One of the most difficult things to deal with in teaching and TAing is racism in the classroom. I’m not just talking about un-recognized privilege, but actual coded racism (and sometimes not so coded). But i have to thank Sara Gilbert for the best advice i’ve ever received in teaching: always assume the best of every student.
It can be very easy to simply disregard all of the work of a particular student, write him or her off as a lost cause or simply beyond reaching. Especially when these coded messages are coming through late in the quarter. It can be gutting and heart breaking. But i am learning to hold out hope. Intelligent students know to keep their editorials to themselves in the classroom - they sense, and come to censor themselves against, a particular culture of the classroom. But there is something to be said for honoring the trust they have in sharing their honesty in written work. At least i choose to see it that way.

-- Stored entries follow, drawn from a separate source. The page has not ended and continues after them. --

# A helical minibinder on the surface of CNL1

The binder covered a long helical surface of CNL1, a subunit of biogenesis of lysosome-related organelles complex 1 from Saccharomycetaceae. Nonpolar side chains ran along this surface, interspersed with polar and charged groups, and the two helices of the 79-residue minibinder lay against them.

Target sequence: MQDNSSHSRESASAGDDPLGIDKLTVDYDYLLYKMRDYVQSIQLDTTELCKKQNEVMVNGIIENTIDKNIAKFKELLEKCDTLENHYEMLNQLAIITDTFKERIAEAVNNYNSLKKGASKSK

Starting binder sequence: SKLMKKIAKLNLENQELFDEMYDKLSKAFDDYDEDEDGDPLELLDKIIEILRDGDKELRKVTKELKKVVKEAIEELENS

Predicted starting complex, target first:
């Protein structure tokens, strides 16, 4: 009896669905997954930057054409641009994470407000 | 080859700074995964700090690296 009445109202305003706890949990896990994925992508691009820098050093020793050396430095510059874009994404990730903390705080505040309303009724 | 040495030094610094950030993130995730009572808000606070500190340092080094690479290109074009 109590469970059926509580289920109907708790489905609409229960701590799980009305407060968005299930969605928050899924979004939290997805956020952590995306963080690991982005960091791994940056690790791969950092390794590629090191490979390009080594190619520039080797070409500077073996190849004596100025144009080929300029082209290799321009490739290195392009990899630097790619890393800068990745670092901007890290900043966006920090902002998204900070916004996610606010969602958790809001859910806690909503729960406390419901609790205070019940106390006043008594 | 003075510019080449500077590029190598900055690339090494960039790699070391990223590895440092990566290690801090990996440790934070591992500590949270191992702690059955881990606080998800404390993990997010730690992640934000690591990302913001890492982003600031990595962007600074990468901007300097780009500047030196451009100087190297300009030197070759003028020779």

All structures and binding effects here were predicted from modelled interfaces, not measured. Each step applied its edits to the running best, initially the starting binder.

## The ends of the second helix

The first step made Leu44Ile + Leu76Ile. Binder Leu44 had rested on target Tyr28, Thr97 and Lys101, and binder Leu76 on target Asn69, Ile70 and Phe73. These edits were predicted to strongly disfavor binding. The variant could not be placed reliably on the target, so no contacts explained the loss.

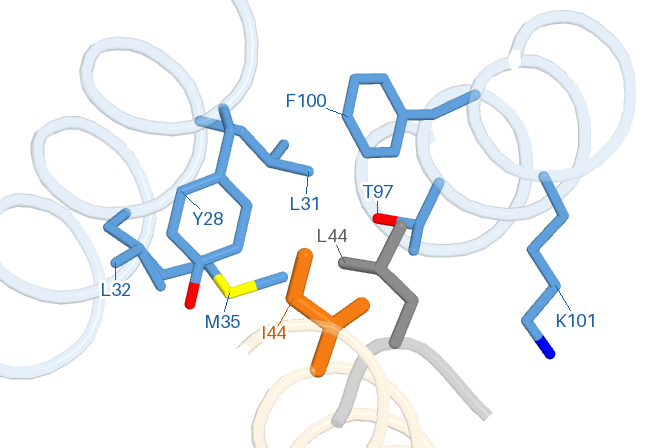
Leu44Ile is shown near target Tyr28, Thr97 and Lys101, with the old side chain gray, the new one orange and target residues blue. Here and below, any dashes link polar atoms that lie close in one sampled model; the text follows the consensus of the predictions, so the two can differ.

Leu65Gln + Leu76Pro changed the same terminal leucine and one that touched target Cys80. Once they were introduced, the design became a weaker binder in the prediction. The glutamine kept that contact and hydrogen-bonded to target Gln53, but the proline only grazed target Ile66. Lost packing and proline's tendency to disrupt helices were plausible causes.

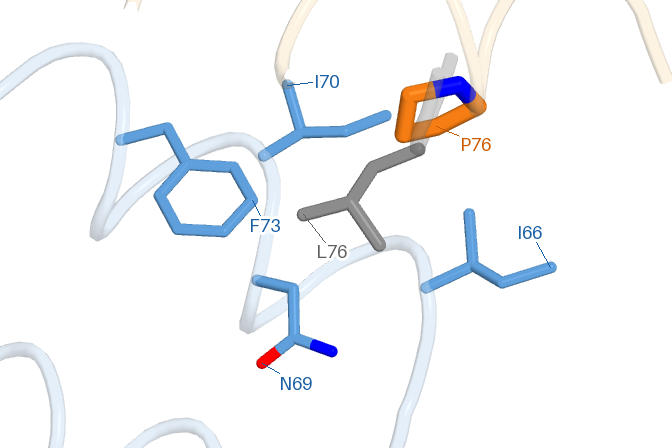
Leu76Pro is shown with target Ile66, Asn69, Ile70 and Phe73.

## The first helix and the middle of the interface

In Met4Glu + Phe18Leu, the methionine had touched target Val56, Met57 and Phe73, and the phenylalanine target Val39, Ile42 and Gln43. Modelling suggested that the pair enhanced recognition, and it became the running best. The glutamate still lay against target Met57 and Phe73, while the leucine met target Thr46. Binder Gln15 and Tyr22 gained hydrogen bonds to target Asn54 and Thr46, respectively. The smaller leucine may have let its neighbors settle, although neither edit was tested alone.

I struggle, but in a class like the one i am TAing right now (with Vicky Lawson, GEOG 331, Global Poverty and Care), at the heart of the course is relational analysis – an analysis that asks the students to recognize that we are all interconnected (and therefore, have a responsibility to care) – it can be difficult to hold patience. But how better to teach than to take the time to explain, understand, and help reach those who are still floundering in the societally constructed vacuums of residual analysis? I am ever so grateful to those who remind me to not judge the judgers, but to help guide them toward a more gentle compassion that gives room for different speeds of learning, for the time it takes to overcome 20+ years of inculcation and indoctrination. I can’t imagine the courage it must take to try to overcome that in just 10 weeks. We are asking students to not just let go of how they understand the world and their place in it, but everything that makes their lives have meaning – we are asking them to let go of privilege in order to really enact it. We are asking them to deconstruct all that they know to be true – realize that their cozy self-constructed senses of self are not so self-constructed as they may think. We are asking them to recognize the lie in which they exist. That is a lot to ask of young people. And ultimately, teaching a relational analysis is really about living it – how better to live it than to practice it among the most privileged people i come to know?